### DESCRIPTION OF THE TASK
Your answer should consist of each line below that contains the string "while".

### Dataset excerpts
****************************************

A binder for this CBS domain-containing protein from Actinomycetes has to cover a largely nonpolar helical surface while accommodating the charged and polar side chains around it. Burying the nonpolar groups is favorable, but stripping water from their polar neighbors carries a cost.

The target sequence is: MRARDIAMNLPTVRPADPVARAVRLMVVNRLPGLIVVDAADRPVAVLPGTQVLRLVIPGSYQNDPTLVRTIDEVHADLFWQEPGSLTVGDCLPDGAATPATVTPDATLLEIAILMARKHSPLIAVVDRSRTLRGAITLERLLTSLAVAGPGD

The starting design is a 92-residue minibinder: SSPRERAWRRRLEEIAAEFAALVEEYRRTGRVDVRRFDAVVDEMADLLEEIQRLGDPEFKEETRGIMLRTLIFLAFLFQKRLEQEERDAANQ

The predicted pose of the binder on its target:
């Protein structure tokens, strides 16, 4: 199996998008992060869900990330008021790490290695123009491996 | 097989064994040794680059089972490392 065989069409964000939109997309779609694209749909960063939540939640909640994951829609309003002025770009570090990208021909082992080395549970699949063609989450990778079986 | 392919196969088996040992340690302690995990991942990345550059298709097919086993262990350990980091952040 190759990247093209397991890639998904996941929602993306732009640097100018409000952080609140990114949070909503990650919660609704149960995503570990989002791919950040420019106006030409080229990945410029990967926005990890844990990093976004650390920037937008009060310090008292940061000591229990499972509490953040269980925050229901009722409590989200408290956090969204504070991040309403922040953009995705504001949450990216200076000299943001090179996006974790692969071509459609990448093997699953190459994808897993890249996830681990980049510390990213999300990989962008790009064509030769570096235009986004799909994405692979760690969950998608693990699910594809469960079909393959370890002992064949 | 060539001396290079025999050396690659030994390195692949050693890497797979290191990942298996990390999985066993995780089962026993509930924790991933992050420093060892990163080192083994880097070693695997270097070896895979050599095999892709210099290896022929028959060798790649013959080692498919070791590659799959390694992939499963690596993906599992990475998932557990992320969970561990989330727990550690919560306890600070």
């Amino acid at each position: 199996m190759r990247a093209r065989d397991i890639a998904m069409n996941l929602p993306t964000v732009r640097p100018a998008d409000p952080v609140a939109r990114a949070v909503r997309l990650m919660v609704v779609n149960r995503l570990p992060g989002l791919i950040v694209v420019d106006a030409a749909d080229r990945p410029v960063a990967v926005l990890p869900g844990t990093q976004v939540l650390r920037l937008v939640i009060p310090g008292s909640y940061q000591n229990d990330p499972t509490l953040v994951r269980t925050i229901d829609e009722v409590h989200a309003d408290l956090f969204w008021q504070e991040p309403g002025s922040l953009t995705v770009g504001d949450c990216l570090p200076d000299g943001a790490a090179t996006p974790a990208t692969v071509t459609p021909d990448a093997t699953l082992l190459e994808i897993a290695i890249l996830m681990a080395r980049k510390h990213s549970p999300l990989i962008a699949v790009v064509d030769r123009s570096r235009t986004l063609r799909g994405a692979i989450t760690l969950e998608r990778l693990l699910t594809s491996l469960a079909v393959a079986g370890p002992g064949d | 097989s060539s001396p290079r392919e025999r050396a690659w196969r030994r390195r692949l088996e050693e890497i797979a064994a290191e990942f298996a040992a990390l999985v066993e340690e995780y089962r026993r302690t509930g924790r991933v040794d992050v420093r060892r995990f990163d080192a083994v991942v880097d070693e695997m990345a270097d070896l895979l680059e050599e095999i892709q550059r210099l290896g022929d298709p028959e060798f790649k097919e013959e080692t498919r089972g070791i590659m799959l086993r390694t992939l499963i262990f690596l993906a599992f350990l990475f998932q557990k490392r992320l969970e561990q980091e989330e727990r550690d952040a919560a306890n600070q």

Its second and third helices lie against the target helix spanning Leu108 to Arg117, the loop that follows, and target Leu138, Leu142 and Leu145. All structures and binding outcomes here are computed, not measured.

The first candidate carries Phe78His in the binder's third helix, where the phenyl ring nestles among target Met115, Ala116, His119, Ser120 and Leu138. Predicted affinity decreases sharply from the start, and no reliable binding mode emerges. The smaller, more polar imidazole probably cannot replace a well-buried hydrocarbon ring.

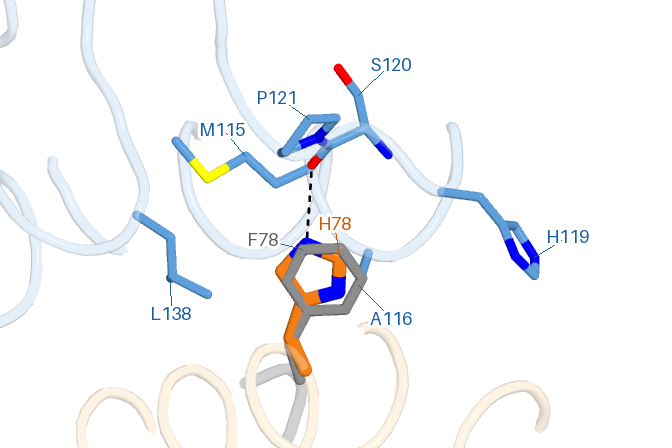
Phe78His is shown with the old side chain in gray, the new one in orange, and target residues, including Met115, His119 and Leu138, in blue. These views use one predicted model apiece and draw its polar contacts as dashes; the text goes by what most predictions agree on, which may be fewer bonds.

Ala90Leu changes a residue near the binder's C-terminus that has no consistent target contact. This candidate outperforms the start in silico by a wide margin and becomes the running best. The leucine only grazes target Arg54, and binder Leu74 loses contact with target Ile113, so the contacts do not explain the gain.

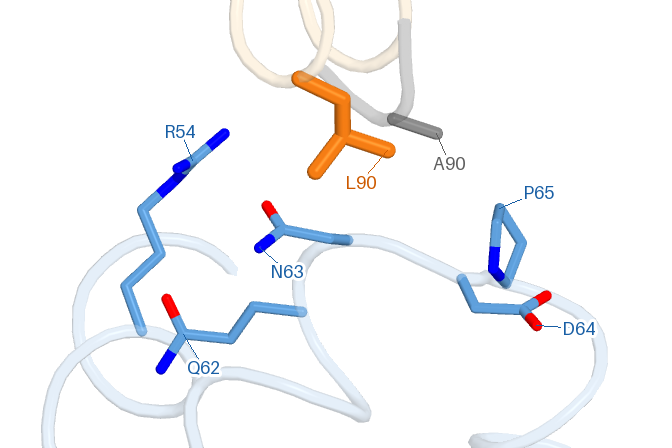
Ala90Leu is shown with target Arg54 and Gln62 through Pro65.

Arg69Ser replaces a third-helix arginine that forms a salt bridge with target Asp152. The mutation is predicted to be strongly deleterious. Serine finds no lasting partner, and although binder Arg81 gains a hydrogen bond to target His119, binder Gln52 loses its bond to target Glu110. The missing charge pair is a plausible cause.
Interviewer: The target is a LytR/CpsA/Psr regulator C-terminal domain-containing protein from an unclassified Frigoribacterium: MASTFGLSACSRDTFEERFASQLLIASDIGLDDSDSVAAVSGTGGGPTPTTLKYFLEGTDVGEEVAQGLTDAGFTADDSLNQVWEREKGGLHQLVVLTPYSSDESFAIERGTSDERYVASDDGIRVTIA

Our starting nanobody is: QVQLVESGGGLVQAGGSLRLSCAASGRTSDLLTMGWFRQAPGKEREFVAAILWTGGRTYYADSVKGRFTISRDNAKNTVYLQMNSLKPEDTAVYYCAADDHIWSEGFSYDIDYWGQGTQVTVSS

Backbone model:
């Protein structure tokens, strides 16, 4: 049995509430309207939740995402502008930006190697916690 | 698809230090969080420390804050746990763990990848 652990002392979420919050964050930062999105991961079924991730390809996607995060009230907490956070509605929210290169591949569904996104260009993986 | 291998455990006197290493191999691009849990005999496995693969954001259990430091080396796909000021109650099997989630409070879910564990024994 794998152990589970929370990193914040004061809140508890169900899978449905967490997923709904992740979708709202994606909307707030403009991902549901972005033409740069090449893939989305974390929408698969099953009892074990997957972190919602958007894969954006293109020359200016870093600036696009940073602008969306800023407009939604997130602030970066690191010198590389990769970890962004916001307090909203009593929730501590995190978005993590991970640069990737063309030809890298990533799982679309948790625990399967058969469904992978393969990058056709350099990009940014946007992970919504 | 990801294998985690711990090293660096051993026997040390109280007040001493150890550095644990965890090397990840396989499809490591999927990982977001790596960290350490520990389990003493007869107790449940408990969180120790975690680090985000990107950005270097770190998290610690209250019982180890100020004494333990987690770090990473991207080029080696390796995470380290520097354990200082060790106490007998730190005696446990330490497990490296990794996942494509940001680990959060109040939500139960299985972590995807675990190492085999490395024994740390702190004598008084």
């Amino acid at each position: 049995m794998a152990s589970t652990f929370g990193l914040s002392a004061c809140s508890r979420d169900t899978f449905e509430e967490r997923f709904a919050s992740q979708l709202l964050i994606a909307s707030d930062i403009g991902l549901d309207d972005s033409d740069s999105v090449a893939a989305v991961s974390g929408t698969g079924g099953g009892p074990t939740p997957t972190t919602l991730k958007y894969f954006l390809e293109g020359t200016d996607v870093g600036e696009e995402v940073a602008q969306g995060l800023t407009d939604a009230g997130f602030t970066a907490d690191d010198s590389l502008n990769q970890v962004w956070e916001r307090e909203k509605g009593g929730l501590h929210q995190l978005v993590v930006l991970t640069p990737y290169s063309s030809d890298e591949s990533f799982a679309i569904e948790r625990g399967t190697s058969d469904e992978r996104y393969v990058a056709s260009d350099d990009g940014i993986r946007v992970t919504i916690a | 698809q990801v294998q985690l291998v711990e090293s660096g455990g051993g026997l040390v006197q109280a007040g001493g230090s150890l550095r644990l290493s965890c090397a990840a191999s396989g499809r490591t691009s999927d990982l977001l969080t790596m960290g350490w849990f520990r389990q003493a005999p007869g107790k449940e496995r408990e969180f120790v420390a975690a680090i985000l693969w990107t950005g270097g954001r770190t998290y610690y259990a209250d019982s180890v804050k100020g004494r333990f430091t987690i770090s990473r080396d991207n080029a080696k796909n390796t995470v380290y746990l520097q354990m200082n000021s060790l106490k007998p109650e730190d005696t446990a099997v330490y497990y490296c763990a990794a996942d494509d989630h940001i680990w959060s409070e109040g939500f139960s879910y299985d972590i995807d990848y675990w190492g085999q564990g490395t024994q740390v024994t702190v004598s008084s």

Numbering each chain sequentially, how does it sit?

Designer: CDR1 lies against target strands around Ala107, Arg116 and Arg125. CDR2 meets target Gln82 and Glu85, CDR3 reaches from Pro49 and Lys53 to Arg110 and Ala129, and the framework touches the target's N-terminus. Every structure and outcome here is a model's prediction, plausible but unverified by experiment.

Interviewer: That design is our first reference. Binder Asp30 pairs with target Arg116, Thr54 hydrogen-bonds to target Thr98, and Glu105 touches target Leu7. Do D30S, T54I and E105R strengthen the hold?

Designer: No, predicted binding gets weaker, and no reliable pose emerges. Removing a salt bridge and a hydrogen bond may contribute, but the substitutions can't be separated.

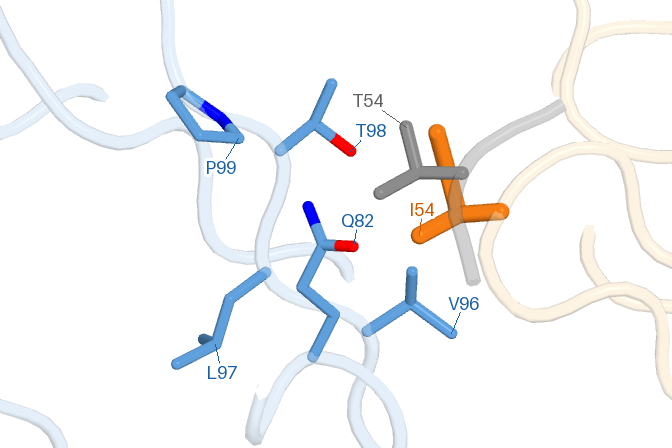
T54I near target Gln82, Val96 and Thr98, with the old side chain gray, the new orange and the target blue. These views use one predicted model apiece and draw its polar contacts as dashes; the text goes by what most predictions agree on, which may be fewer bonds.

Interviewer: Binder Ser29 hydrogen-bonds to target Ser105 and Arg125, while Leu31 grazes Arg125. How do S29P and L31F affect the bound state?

****************************************

### ANSWER TO THIS TASK
A binder for this CBS domain-containing protein from Actinomycetes has to cover a largely nonpolar helical surface while accommodating the charged and polar side chains around it. Burying the nonpolar groups is favorable, but stripping water from their polar neighbors carries a cost.
Interviewer: Binder Ser29 hydrogen-bonds to target Ser105 and Arg125, while Leu31 grazes Arg125. How do S29P and L31F affect the bound state?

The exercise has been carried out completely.